■ What the task asks
Answer with a number only: how many lines of the data contain "acid"?

Records excerpted from a collection

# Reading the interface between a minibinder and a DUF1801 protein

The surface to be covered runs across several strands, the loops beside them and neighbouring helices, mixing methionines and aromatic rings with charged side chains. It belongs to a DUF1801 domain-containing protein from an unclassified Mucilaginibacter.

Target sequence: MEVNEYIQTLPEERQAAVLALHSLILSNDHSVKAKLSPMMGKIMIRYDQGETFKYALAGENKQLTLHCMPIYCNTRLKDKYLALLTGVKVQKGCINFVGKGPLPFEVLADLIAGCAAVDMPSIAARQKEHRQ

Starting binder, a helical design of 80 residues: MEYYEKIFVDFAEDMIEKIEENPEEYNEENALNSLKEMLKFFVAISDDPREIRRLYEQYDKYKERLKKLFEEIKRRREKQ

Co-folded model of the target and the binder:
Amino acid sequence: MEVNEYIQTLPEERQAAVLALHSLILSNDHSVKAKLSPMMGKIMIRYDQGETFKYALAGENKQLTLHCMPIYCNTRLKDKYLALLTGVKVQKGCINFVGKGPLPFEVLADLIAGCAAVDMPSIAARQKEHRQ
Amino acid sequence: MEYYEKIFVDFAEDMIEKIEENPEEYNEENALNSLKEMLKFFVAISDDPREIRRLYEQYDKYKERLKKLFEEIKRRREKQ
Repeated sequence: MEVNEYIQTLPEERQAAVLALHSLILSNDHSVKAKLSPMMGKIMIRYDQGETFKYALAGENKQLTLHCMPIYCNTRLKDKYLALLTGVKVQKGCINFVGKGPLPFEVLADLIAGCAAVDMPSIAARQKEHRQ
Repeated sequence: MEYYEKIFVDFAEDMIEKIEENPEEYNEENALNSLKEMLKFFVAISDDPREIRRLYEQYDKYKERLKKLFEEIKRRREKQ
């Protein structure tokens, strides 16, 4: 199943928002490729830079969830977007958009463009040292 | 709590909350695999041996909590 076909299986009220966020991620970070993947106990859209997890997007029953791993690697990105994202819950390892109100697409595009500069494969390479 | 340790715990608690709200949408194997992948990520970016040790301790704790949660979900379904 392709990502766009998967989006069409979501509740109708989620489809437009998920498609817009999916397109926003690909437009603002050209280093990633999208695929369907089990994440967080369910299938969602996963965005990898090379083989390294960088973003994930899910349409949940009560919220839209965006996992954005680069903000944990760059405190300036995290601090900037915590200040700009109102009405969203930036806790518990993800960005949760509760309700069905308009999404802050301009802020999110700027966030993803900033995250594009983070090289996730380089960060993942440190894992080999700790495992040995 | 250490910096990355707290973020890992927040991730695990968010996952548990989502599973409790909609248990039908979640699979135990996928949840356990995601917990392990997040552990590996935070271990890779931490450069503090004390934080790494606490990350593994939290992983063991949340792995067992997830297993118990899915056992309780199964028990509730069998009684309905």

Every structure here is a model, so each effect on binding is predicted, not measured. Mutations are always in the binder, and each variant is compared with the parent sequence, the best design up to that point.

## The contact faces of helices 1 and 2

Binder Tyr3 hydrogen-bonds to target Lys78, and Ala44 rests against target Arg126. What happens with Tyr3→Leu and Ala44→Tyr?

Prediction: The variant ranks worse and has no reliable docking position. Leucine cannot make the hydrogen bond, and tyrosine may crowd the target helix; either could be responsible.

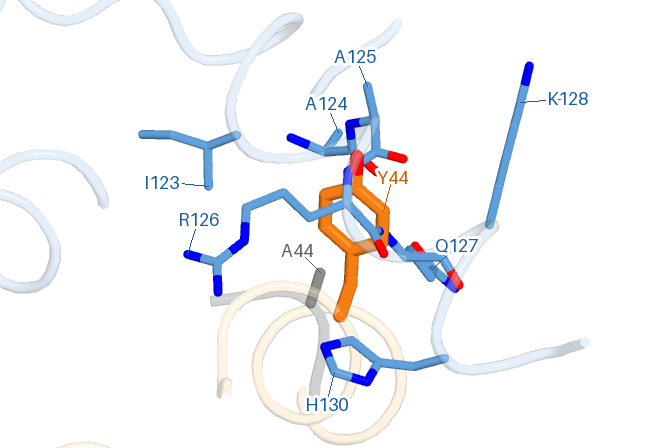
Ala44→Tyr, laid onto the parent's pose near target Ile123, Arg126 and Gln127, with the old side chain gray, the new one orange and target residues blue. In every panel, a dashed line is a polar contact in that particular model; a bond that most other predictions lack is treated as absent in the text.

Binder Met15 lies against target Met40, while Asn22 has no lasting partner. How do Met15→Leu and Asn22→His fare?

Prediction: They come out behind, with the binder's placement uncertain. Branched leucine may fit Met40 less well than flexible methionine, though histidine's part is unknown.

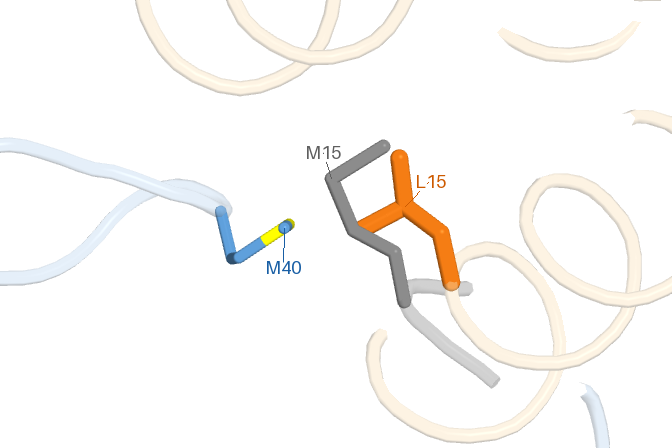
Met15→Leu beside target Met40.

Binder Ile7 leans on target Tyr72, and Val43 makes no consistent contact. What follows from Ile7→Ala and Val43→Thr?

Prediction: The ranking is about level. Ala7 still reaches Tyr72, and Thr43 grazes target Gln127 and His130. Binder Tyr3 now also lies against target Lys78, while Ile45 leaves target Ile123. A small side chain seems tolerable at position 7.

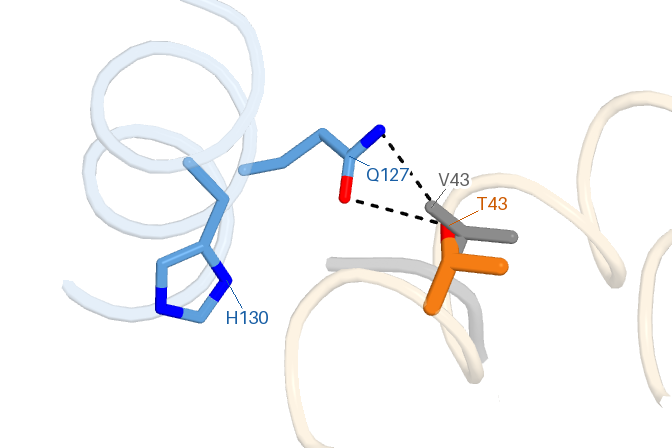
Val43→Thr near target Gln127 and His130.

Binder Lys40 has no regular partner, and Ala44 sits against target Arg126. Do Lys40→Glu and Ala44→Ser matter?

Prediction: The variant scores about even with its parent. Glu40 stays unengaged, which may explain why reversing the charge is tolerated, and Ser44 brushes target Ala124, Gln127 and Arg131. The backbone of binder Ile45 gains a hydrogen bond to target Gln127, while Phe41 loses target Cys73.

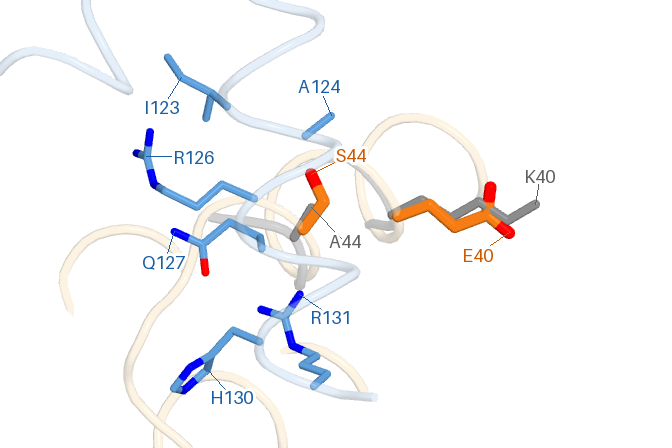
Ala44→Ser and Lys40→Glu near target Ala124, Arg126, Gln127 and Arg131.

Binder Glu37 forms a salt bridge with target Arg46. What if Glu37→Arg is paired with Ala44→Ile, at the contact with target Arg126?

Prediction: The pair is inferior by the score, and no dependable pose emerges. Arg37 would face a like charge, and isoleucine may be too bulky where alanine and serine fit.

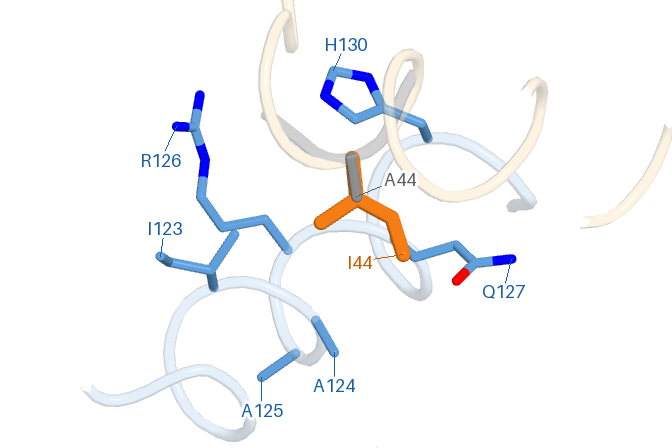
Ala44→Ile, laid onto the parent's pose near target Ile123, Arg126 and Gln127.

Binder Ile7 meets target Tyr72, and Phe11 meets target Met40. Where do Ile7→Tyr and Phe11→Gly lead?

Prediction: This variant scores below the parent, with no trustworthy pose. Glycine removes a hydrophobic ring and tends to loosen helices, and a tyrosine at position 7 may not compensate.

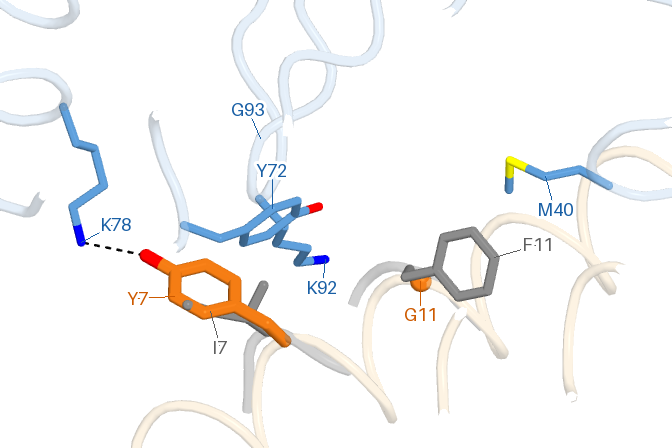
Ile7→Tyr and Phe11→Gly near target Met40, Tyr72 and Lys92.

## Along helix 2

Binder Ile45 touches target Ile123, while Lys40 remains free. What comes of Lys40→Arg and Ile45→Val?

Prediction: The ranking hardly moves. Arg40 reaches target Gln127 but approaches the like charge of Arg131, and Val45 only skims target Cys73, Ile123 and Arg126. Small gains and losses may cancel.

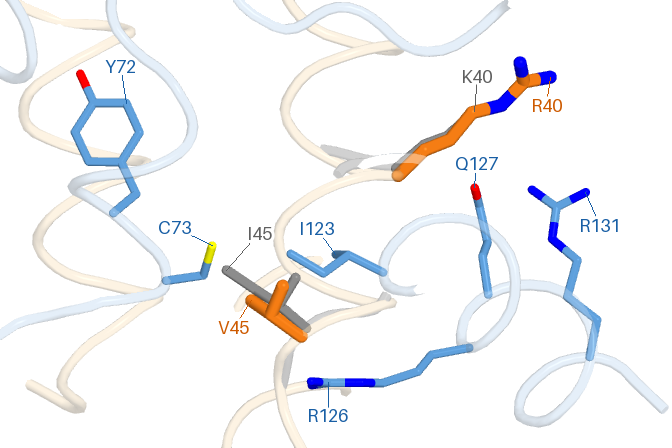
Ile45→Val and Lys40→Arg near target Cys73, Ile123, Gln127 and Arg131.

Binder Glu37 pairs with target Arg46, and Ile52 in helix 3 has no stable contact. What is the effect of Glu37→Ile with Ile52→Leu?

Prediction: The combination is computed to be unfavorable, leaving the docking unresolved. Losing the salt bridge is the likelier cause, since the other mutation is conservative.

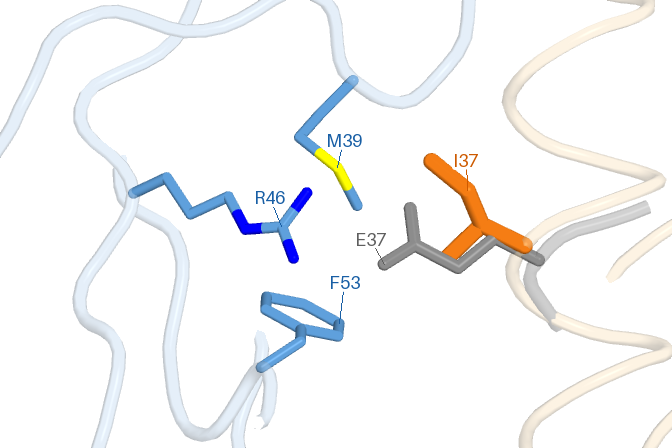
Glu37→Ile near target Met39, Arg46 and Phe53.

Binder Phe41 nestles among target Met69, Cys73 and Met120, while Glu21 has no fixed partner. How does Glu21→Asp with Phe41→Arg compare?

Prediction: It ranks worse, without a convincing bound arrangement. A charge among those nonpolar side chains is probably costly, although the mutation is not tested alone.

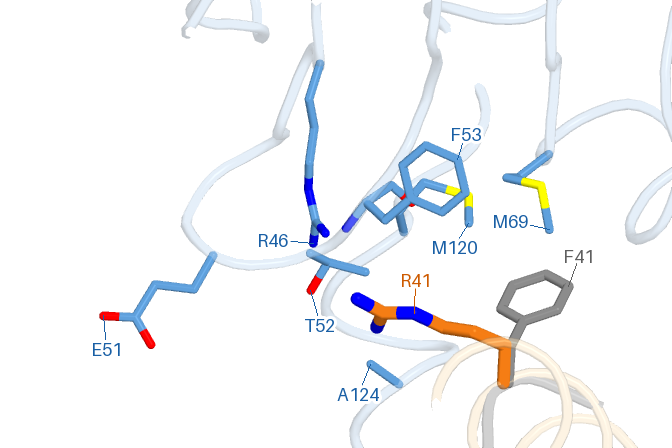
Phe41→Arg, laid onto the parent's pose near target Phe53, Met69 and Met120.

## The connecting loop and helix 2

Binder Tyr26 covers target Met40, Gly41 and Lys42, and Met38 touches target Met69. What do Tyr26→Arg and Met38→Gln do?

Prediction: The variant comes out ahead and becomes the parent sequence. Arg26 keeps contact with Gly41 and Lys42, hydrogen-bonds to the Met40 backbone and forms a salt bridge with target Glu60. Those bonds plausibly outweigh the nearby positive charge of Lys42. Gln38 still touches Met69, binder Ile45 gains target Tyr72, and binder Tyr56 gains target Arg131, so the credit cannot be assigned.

■ Problem solution
2